Bisect AB at point D so that AD = BD = BC.

At point D, errect DE perpendicular to AB such that DE = AD.

Draw a straight line from A to E.

Since AD = 1 and DE = 1, AE must equal the square root of 2. Place the compass point on A, and open it to the length AE.

With E as a point on the circumference of a circle with the radius AE, draw an arc which intersects the line AB. The point x6 where the arc intersects with BD marks the location on AB where the length from point A equals the square root of 2. Through point x6 draw a line parallel to BC. Let F denote its intersection with AC.

With straight edge, join BF and DF. The resulting internal triangle BFD can be termed a "Golden Triangle".

[This figure will now serve to convert Arithmetic Means into Geometric Means.]

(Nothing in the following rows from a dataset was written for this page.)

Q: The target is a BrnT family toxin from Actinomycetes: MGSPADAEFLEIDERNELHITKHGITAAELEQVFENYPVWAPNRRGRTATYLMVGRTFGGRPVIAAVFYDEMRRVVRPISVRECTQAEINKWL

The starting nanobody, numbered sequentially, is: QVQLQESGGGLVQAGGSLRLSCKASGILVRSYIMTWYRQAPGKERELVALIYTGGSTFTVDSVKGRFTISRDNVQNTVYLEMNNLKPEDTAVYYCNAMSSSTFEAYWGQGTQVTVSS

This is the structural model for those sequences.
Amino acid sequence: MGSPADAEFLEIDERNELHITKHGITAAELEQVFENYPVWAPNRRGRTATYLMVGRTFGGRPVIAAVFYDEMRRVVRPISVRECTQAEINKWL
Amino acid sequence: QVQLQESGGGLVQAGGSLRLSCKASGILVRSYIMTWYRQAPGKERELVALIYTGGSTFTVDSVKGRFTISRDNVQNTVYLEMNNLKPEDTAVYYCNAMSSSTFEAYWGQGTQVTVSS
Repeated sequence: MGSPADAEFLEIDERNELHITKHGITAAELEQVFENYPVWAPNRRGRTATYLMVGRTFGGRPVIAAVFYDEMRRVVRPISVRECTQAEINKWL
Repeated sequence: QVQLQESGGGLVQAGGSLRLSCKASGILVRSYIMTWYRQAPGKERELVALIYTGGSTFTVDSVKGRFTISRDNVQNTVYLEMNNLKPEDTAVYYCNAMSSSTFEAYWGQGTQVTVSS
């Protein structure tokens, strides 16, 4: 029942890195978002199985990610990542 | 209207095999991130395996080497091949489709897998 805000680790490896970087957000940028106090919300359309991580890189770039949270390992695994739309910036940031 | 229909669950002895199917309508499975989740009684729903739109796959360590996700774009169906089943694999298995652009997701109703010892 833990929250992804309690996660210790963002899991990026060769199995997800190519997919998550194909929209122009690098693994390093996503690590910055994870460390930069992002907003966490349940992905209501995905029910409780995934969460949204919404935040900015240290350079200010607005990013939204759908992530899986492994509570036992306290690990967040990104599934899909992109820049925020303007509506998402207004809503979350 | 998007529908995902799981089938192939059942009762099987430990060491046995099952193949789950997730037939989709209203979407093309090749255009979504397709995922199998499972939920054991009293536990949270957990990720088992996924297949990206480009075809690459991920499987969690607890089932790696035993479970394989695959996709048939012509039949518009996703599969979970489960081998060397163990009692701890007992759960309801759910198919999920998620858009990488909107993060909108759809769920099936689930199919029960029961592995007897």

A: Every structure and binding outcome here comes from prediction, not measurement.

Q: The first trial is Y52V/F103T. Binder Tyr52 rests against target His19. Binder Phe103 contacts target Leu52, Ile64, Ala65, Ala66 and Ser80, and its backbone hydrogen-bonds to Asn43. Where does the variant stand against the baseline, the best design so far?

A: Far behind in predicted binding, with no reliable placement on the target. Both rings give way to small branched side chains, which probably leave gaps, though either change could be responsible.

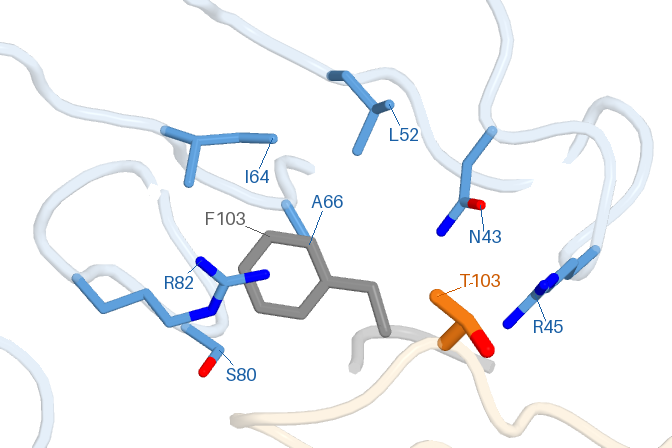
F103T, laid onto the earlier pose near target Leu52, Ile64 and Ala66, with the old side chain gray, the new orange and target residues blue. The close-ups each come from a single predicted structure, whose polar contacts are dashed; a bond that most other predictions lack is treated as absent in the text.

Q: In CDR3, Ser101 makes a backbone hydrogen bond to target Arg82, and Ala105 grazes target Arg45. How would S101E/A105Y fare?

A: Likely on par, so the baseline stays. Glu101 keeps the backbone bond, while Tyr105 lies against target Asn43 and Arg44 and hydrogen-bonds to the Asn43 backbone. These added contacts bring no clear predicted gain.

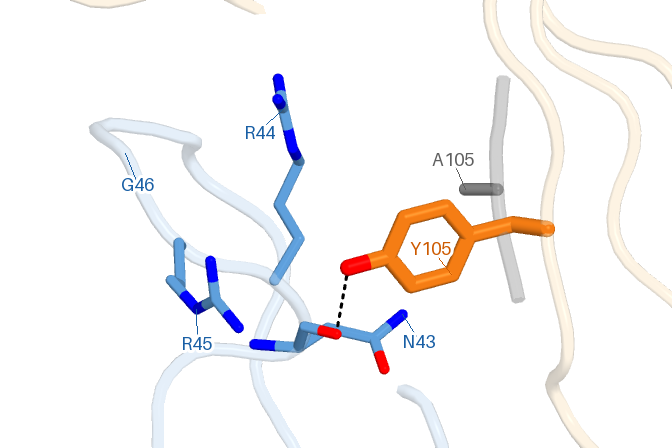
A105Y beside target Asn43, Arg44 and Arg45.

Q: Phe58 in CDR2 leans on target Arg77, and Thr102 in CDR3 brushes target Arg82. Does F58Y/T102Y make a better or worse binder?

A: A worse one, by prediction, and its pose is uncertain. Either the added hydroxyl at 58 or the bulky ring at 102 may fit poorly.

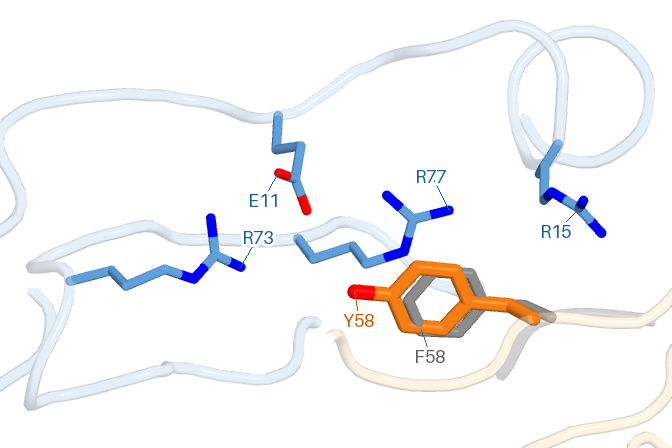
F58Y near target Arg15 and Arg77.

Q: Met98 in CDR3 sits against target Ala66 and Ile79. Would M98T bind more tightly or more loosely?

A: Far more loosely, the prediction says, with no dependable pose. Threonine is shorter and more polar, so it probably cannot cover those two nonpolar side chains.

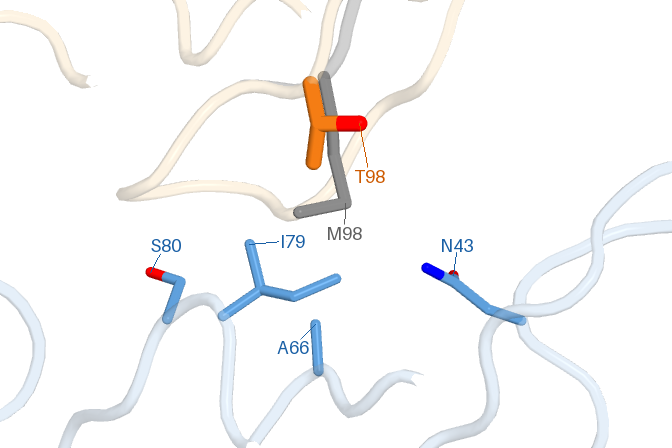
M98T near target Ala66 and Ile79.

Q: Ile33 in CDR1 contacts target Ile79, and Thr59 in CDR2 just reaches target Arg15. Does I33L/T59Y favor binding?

Divide BC into 12 equal segments (using the standard Euclidean construction for dividing a given line into any number of equal portions). Connect each of the division points to A with a straight line (a radial). Each of the radials intersects sides DF and BF of the Golden Triangle.

At each point of intersection with DF, draw a straight line parallel to BF so as to intersect with BD. Similarly, at each point of intersection with BF, draw a straight line parallel to DF so as to intersect with BD.

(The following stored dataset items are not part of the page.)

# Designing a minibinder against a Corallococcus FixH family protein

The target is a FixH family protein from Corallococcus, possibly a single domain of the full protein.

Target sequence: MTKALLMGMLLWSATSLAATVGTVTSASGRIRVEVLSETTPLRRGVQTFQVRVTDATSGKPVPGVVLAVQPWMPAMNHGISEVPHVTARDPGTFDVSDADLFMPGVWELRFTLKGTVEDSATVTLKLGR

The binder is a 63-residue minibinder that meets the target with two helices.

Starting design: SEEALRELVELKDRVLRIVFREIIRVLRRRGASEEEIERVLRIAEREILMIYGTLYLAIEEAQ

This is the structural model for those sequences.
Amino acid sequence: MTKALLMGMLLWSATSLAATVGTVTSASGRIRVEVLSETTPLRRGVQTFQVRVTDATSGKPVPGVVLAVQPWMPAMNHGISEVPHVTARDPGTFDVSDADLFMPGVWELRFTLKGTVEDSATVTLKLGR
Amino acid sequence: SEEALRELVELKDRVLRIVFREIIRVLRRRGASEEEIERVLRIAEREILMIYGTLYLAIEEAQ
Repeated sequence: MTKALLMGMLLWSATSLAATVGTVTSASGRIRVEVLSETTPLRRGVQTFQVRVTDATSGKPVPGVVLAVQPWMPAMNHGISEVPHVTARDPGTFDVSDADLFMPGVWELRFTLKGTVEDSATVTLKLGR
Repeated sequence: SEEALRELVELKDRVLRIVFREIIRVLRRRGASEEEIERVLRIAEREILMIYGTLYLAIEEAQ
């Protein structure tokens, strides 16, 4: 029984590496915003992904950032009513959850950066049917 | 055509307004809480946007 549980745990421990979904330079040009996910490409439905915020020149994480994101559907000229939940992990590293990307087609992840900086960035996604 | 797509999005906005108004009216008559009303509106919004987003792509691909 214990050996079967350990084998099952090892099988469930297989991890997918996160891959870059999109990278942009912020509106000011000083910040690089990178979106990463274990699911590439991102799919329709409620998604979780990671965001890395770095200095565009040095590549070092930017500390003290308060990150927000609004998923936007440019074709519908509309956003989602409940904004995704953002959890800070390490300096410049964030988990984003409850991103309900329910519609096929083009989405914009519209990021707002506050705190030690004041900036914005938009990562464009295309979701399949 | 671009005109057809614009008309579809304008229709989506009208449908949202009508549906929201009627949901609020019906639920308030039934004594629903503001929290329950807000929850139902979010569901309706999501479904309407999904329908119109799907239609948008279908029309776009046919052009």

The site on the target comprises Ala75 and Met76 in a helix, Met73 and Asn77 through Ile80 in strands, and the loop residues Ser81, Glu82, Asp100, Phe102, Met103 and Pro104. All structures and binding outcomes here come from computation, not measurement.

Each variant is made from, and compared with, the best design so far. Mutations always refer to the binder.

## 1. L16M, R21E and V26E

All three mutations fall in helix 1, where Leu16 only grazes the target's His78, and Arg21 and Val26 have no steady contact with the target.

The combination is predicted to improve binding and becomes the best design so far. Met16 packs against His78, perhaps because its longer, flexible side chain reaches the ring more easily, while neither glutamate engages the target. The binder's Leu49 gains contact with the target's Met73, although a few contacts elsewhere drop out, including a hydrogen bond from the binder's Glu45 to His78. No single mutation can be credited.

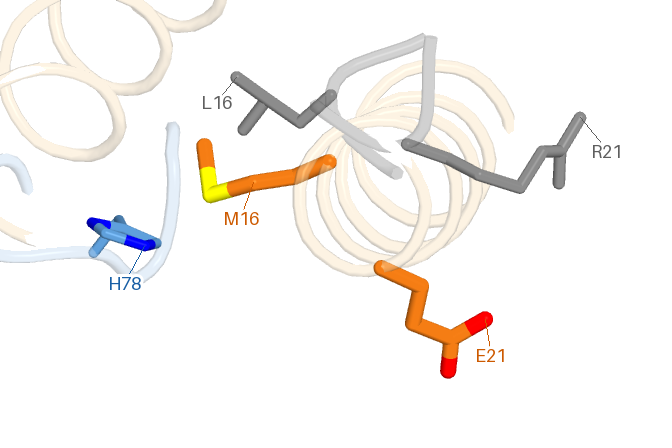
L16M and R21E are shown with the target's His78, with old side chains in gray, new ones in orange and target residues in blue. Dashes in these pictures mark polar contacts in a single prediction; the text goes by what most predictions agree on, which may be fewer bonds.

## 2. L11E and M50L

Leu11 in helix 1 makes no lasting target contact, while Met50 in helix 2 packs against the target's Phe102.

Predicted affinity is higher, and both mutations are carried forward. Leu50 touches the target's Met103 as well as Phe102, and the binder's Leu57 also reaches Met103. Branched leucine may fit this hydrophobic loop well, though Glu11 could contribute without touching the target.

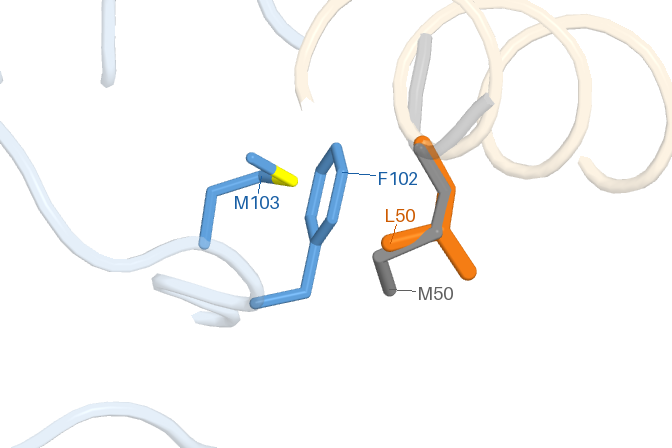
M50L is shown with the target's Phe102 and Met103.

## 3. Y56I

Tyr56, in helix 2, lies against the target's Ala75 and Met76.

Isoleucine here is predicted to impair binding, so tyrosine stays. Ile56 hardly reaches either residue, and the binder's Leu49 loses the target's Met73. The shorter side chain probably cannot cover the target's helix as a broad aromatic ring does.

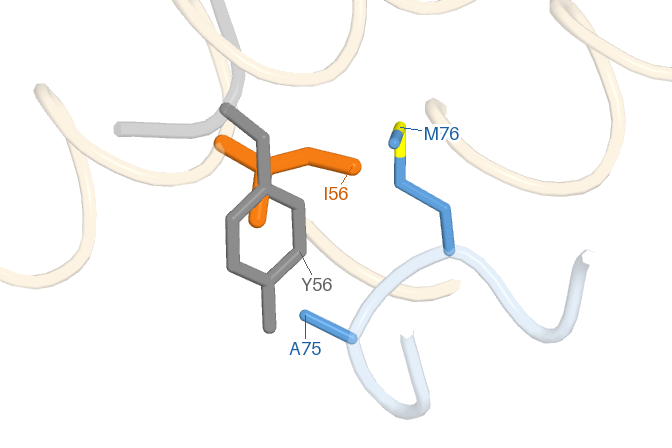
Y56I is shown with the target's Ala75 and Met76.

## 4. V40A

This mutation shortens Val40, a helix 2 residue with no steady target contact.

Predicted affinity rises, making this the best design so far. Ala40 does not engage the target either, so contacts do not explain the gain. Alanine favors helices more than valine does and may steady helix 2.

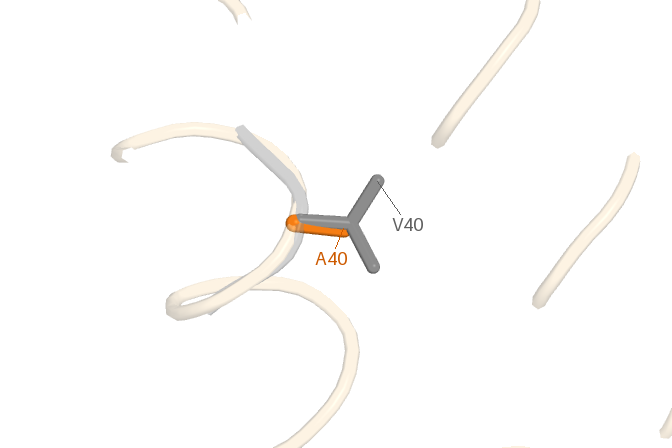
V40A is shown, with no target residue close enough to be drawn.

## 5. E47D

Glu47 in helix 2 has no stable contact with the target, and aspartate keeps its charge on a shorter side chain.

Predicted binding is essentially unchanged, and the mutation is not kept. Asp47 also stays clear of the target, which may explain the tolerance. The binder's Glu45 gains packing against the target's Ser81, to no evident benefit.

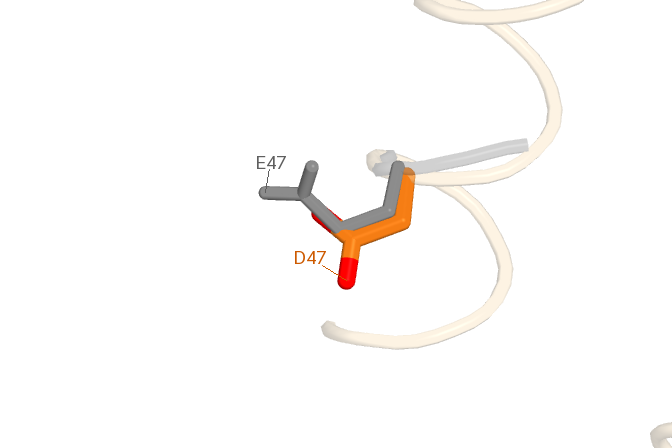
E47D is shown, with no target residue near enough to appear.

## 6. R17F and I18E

[It will be noted that from the centre radial - no. 6 - at its points of intersection with BF and DF is projected a further triangle within the Golden Triangle whose sides meet at x6 on BD (the point marking the square root of AB). This shows how the arithmetic mean of BC has been converted into the geometric mean of BD meaning that the end point of the sixth radial, which is the (affine) average of B and C, corresponds to the point x6, for which (Ax6)2 = AD·AB.]

Between side AB and radial A-11 can be seen twelve triangles whose bases lie along BD. Since all corresponding sides of these triangles are parallel, and since they are all touching triangles, and since their bases collectively occupy exactly the space BD, and since they are exactly accommodated between straight lines which converge at A, they must be proportional triangles. Furthermore, the points at which the bases of these triangles meet along BD must therefore correspond with the 12 mean proportionals between D and B.

Since, moreover, BD is equal to half AB, each of these positions along BD must equal successive powers of the twelfth root of 2 (signified here as "x"). Note that the distance along AB is always measured from A.

### Cube Root of 2

Since the radial A-8 marks off one-third the length BC, the Golden Triangle similarly drafts touching triangles which convert Arithmetic Means along BC into Geometric Means along BD.

Hence, the touching triangles whose bases Dx4, x4x8 and x8B lie along BD are similarly proportional triangles marking off successive powers of the cube root of 2. Thus Ax4 equals the cube root of 2, Ax8 equals the cube root of 2 squared, and AB is the cube root of 2 cubed, i.e. 2.

In relation, therefore, to AD, the length Ax4 must equal the cube root of 2.  ### Projection of the Cube Root of 2

The smaller cube uses a projected side length of 1.

The larger cube uses a projected side length of the cube root of 2. There is a dynamic illustration for the above argument. There is a mistake somewhere which is hard to locate; for, our reasoning relies on visual clues that fail on closer inspection.